C’est une lapalissade trop souvent oubliée : seul l’apprenant apprend. Trop souvent oubliée car, au moment de réfléchir à un projet e-learning, lorsqu’on se pose pour bâtir le parcours pédagogique de l’apprenant, qui se demande encore comment celui-ci apprend ?
Les cogniticiens ont identifié quatre grands piliers de l’apprentissage. À la suite de leurs travaux, je vous propose quelques enseignements et pistes à explorer pour vos modules e-learning.
Prenez vos apprenants par la main
Pour les cogniticiens, l’attention est le premier pilier de l’apprentissage. Derrière elle se cache le mécanisme qui nous permet d’identifier l’information pertinente et de décider de son traitement. Elle se décompose en trois temps :
– Premier temps : un système d’alerte. Notre attention nous dit : « Voilà quelque chose qui pourrait m’intéresser ». Les modules qui commencent par énoncer un paradoxe ou par raconter une histoire, qui bousculent donc nos acquis ou font appel à nos émotions, sont de nature à déclencher ce système d’alerte chez l’apprenant ;
– Deuxième temps : un système d’orientation. Notre attention nous fait tourner le regard vers ce qui l’a éveillé et nous incite à nous mobiliser ;
– Troisième temps : le contrôle exécutif. C’est lui qui nous permet de nous focaliser sur l’important et de chasser d’éventuels « bruits » qui viendraient perturber notre compréhension. Pour y parvenir, notre cerveau a besoin d’être guidé. Un peu comme si vous étiez au milieu d’une jungle : à suivre un sentier sans savoir où il mène, vous pourriez vite être tenté de chercher un raccourci et dévier ; avec une carte en main et la destination clairement indiquée, vous ne penserez pas à emprunter un chemin de traverse.
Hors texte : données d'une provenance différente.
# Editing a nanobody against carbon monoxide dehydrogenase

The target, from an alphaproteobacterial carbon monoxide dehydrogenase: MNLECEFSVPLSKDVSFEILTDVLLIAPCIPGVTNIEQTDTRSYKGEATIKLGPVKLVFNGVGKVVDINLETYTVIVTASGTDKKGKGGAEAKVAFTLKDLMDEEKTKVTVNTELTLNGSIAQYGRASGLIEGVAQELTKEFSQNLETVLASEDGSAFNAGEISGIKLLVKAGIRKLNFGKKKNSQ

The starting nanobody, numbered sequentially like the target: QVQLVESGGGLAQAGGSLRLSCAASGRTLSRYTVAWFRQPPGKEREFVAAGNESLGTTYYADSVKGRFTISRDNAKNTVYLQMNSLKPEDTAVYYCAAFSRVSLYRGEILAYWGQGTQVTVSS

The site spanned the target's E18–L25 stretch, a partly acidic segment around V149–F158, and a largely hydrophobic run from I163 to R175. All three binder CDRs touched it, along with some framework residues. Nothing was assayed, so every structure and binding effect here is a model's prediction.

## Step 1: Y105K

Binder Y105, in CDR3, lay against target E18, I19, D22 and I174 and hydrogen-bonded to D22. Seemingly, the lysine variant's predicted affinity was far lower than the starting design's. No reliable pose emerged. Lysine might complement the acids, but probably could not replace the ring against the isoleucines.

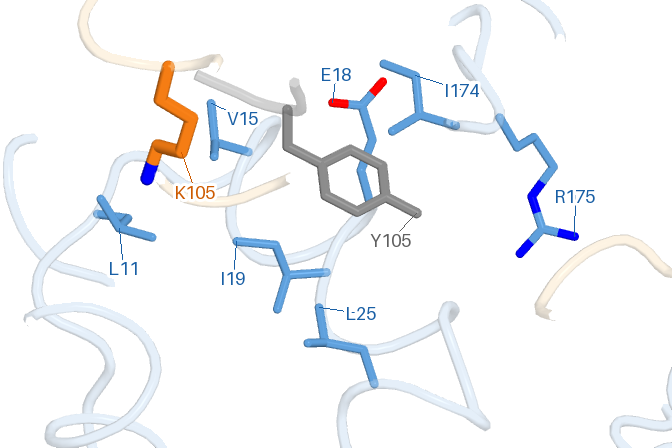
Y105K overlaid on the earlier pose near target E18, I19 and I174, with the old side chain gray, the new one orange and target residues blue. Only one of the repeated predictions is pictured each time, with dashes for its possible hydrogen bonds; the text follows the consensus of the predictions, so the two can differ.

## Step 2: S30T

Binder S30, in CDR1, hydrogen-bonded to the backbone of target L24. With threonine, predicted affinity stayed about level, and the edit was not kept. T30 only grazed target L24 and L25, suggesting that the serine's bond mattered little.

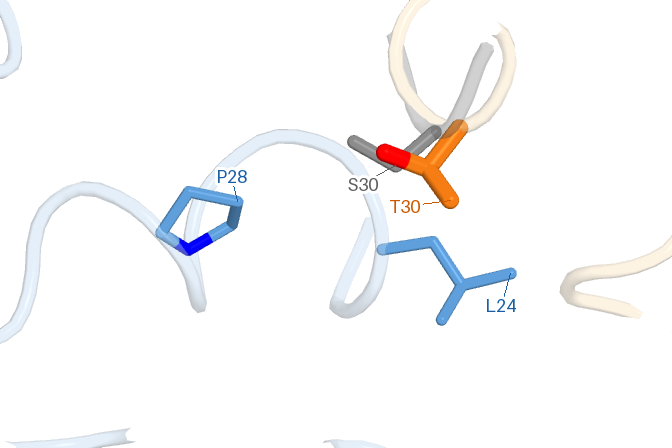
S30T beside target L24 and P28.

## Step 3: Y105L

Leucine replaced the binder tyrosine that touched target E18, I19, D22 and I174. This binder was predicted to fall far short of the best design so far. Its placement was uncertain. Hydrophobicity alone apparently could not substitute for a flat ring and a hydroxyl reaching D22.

Testez vos apprenants en permanence
L’accent mis sur les interactivités dans les formations distancielles montre combien on a pris conscience qu’il faut agir pour apprendre. Comme le disent dans leur langage les cogniticiens, « l’exposition passive a un stimuli conduit à peu d’apprentissage » (Stanislas Dehaene). L’engagement actif est donc le second pilier de l’apprentissage.
Plus l’apprenant se met en jeu et teste son savoir, mieux il apprend. Une étude réalisée par le professeur Roedinger (université de Washington, Saint Louis) a montré que la rétention d’information était même proportionnelle au nombre de tests passés. On retient presque deux fois mieux lorsque chaque séquence d’apports est suivie d’une séquence de tests que lorsqu’on se contente de séances d’études.
Acceptez qu’ils se trompent
Comment fonctionne notre cerveau en phase d’apprentissage ? Selon les cogniticiens, il suit un modèle prédictif. Il émet des hypothèses qu’il teste sur la réalité. Le retour d’information qu’il reçoit de son test constitue donc le troisième pilier de l’apprentissage. Il permet de valider ou modifier l’hypothèse formulée par le cerveau et donc de créer du savoir. Mais l’apprentissage ne se déclenche vraiment que si l’hypothèse s’avère fausse. On ne peut pas apprendre sans erreur.
Les quiz simplistes dont se parent de nombreux modules, sous couvert de favoriser l’activité des apprenants, peuvent donc se révéler contre-productifs. C’est en découvrant qu’il se trompe que l’apprenant va prendre conscience du savoir, savoir-faire ou savoir-être qu’il ne maîtrise pas – « Le rôle du concepteur est de créer de l’inattendu » disait le designer Kenneth Grange.
Attention cependant à l’effet néfaste de l’erreur chez les moins persévérants. Montrer les bénéfices de l’apprentissage et garantir la progression de l’apprenant restent des corollaires essentiels.
Faites-les dormir
Le dernier pilier de l’apprentissage révélé par les cogniticiens concerne la consolidation. Autrement dit cette étape qui fait passer l’information de notre cortex pré-frontal, siège de l’activité consciente et réflexive, à des réseaux neuronaux moins conscients. Comme le faisait déjà remarquer le psychologue Jean Piaget au début du siècle dernier, le savoir a besoin de s’assimiler et cette assimilation ne va pas de soi. Elle prend du temps. Pourquoi ? Entre autres parce que c’est durant la nuit qu’elle se réalise. En phase de sommeil, notre cerveau rejoue ce qu’il a vécu durant la journée et permet ainsi au savoir de mieux s’ancrer. Distribuez les temps d’apprentissage en plusieurs séquences dissociables voire sur plusieurs jours sera alors gage de meilleure réussite.